If you were watching Apple demo the main features of Apple Intelligence during the WWDC keynote on Monday, you were likely thinking of all the ways you’d be able to use the new service on your iPhone this fall. However, when it was over many iPhone users were dismayed to learn it won’t work on their phone—Apple Intelligence is off-limits to all but the newest and most expensive phones.
While Macs and iPads going back to 2020 will get the benefits of Apple Intelligence, support for the iPhone range is restricted to the 15 Pro and 15 Pro Max. That leaves out two of Apple’s newest phones released just a few months ago as well as all older models still on sale and the iPhone SE.
However, while it might seem like a strange decision since the A16 chip in the iPhone 15 and iPhone 15 Plus is plenty fast, a new report from Ming-Chi Kuo sheds some light on things. As he notes, the Neural Engine power of the A16 chip is actually higher than the M1 (17 trillion operations per second vs 11 TOPS), so the requirements aren’t about the NPU. Rather it has to do with memory: The A16 chip has 6GB of RAM versus at least 8GB on all of the devices that support Apple Intelligence.
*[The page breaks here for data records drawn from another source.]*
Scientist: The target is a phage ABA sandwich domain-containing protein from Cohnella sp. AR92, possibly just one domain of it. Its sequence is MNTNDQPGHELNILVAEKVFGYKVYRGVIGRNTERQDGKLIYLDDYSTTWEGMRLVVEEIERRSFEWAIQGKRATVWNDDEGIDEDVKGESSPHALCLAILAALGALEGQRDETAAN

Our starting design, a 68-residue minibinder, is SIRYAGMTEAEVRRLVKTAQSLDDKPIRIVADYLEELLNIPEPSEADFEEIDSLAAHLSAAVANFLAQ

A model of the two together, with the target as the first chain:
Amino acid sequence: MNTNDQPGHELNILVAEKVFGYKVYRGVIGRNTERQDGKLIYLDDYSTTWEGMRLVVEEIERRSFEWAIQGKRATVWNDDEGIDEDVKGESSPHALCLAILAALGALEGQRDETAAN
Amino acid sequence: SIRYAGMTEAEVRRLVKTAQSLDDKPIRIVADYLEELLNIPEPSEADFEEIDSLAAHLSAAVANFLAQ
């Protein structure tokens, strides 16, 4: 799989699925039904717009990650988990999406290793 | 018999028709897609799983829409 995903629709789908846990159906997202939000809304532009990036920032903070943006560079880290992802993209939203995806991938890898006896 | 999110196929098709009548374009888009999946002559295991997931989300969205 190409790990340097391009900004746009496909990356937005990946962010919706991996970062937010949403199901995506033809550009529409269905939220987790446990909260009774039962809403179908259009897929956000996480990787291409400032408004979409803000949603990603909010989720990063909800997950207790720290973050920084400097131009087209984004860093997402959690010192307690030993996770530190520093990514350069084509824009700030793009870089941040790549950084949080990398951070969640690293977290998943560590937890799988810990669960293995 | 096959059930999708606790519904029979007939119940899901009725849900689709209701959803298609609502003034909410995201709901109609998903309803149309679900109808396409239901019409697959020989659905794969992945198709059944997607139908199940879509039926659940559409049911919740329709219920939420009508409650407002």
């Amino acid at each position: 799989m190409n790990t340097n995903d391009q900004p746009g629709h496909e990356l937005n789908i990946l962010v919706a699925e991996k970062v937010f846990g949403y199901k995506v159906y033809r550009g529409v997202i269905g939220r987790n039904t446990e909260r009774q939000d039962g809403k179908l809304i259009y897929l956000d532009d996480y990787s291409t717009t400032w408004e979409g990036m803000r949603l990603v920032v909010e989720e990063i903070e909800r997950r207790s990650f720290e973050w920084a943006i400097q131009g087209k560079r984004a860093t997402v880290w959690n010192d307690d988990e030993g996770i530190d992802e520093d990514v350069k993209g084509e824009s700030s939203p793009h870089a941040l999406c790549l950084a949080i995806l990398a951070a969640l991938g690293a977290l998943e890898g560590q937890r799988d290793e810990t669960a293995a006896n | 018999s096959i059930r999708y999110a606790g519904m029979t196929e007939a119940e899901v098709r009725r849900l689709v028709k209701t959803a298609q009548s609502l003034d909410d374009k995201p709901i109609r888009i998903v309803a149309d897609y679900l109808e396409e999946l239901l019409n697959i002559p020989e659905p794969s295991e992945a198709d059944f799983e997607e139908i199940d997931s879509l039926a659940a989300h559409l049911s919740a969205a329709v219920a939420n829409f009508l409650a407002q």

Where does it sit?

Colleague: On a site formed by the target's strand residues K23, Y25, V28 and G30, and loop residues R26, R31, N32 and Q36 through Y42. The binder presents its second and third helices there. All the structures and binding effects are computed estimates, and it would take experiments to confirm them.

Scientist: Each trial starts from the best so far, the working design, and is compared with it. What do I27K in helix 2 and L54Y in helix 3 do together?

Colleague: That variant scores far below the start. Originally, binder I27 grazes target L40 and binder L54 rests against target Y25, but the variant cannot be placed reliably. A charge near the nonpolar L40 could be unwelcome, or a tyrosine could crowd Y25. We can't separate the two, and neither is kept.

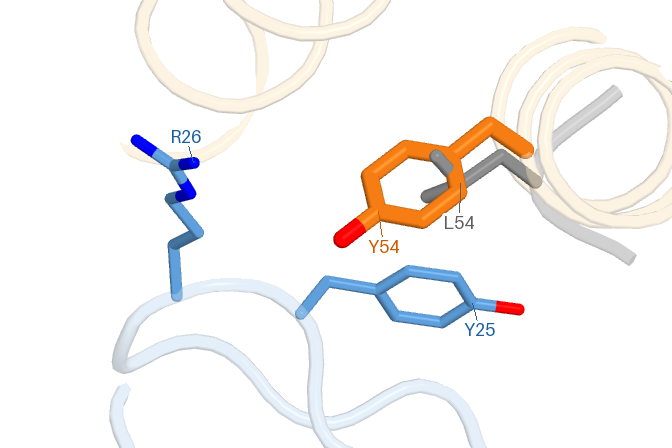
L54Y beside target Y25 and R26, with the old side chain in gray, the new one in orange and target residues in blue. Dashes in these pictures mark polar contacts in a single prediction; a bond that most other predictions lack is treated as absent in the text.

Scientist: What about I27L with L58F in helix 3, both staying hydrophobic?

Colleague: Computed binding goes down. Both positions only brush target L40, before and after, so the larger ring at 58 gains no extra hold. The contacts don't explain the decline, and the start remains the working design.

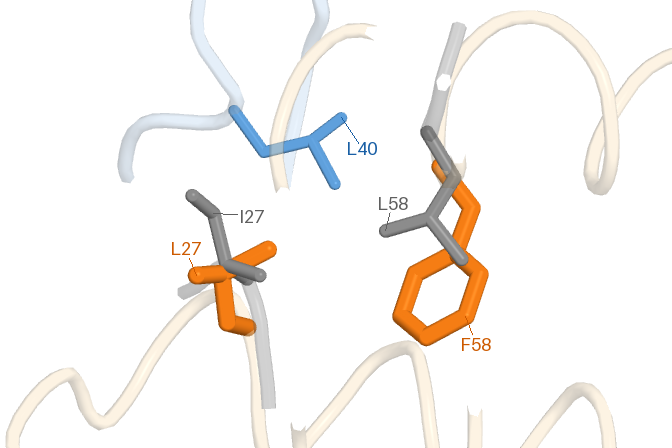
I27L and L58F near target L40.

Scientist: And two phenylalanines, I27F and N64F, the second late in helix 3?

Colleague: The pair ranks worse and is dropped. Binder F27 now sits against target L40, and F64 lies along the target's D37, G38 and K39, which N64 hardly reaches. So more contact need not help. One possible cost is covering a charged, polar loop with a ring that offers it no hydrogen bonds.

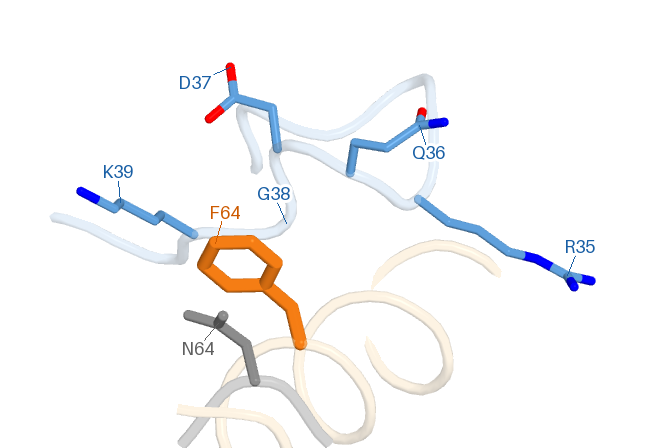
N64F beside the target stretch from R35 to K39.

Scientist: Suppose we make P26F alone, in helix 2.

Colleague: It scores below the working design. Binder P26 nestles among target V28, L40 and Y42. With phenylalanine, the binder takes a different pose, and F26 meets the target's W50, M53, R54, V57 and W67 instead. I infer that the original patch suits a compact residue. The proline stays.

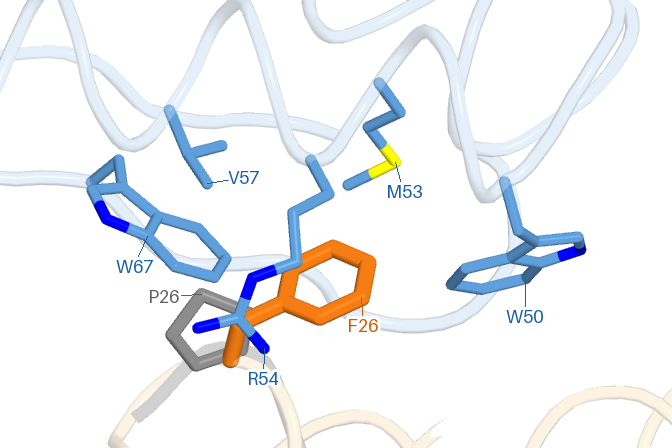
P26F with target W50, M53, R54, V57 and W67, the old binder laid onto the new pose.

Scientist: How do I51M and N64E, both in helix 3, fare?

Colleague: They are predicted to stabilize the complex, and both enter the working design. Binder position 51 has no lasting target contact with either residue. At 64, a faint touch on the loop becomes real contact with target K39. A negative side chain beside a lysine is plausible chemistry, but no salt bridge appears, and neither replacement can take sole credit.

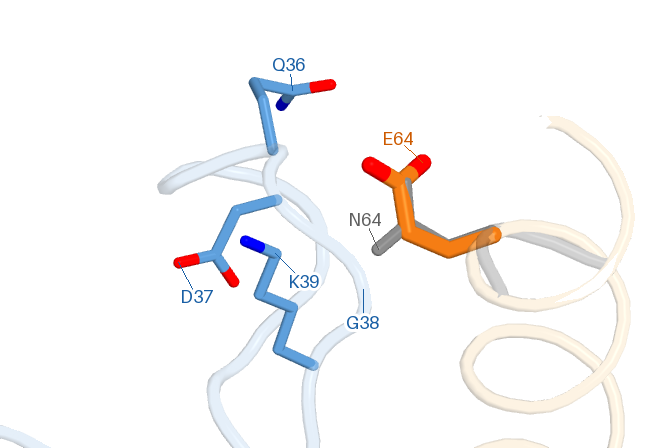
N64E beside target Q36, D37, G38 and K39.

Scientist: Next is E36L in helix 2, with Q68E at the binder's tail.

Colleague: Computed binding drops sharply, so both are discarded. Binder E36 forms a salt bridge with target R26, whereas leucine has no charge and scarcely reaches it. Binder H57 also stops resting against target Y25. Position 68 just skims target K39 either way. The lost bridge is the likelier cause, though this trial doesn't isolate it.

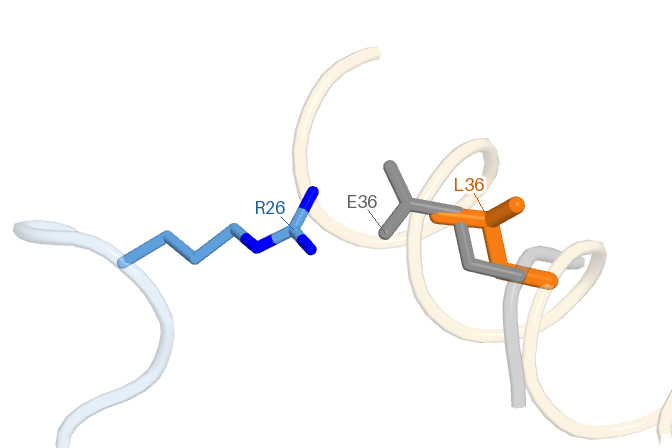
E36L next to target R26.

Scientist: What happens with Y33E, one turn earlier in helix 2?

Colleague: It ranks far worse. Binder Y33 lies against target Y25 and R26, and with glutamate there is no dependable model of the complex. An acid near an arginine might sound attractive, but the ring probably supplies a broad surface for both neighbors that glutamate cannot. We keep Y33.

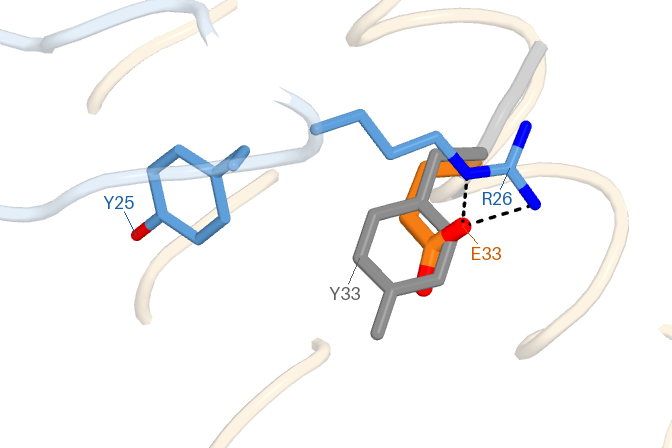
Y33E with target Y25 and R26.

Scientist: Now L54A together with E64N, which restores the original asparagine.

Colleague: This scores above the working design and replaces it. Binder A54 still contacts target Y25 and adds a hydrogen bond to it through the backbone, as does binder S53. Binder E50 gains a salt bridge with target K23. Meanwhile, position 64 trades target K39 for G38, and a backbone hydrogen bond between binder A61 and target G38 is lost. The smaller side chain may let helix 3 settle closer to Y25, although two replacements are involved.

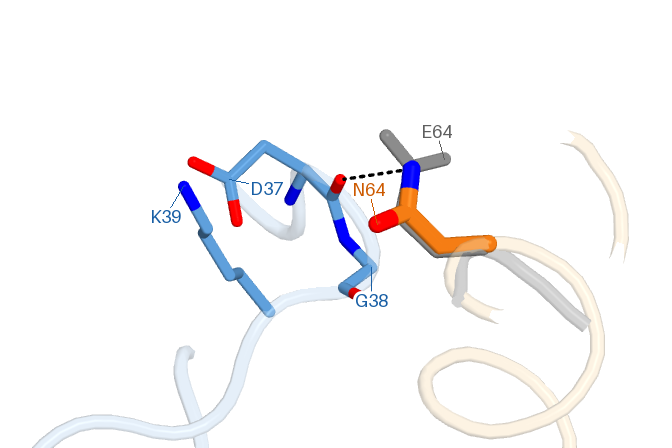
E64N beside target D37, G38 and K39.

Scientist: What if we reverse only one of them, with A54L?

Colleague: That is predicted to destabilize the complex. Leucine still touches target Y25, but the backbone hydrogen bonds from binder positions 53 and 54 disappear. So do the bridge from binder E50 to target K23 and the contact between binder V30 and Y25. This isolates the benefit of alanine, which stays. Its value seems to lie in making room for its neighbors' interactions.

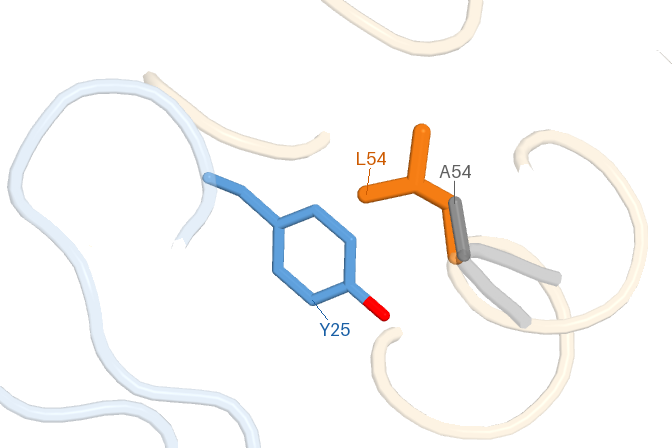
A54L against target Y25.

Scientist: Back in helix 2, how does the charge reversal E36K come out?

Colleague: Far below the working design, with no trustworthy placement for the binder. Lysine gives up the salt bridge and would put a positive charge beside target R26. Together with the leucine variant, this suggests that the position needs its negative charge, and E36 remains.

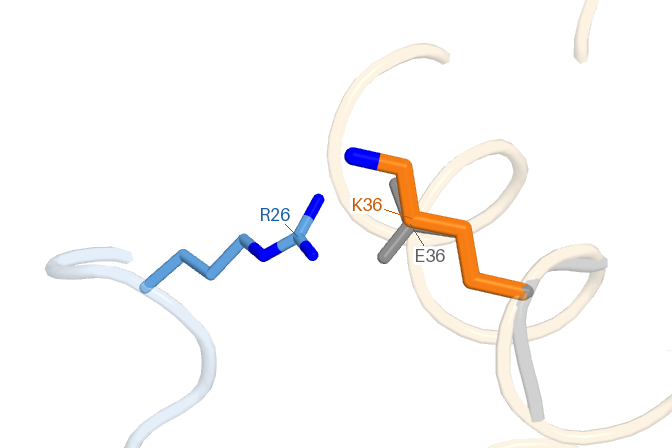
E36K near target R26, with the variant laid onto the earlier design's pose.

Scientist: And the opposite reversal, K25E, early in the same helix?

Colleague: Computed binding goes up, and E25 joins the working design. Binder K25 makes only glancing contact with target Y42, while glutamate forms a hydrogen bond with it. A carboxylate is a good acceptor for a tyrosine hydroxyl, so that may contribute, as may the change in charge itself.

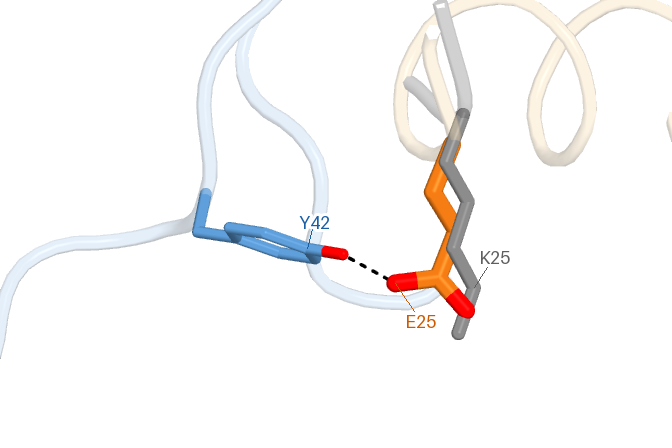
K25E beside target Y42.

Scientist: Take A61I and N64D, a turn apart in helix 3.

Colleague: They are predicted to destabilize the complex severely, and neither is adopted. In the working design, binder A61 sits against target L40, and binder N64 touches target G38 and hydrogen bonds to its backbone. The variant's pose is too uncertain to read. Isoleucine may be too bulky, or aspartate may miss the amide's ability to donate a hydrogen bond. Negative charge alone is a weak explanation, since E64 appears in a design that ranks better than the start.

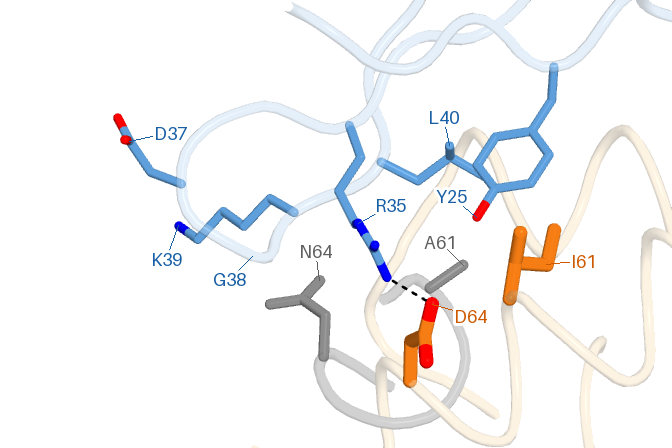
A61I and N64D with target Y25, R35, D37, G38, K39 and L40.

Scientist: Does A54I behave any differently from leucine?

He breaks it down even further: “The demand for DRAM can be verified in another way. Apple Intelligence uses an on-device 3B LLM (which should be FP16, as the M1’s NPU/ANE supports FP16 well). After compression (using a mixed 2-bit and 4-bit configuration), approximately 0.7-1.5GB of DRAM needs to be reserved at any time to run the Apple Intelligence on-device LLM.”
Over at Daring Fireball, John Gruber explains why devices that don’t have enough memory can’t just use Private Cloud Compute for most tasks: “The models that run on-device are entirely different models than the ones that run in the cloud, and one of those on-device models is the heuristic that determines which tasks can execute with on-device processing and which require Private Cloud Compute or ChatGPT.” He also says Vision Pro isn’t getting Apple Intelligence because the next-gen device “is already making significant use of the M2’s Neural Engine to supplement the R1 chip for real-time processing purposes — occlusion and object detection, things like that.”
Rumors have previously claimed that all iPhone 16 models will have 8GB of RAM, and based on the Apple Intelligence requirements, that’s almost certainly the case. Kuo also assumes that future devices will likely start at 16GB of RAM as Apple Intelligence evolves “most likely to a 7B LLM.” Some smartphones, such as the OnePlus 12 and Xiaomi 14, already have 16GB of RAM.
If you’re a coder, the situation’s a little worse. The new predictive code completion AI in Xcode 16 requires an Apple Silicon Mac with with 16GB of RAM, according to Apple’s documentation.
When Apple Intelligence arrives with iOS 18 this fall, it will still be in beta. However, reports have said it will nevertheless be a centerpiece feature of the iPhone 16.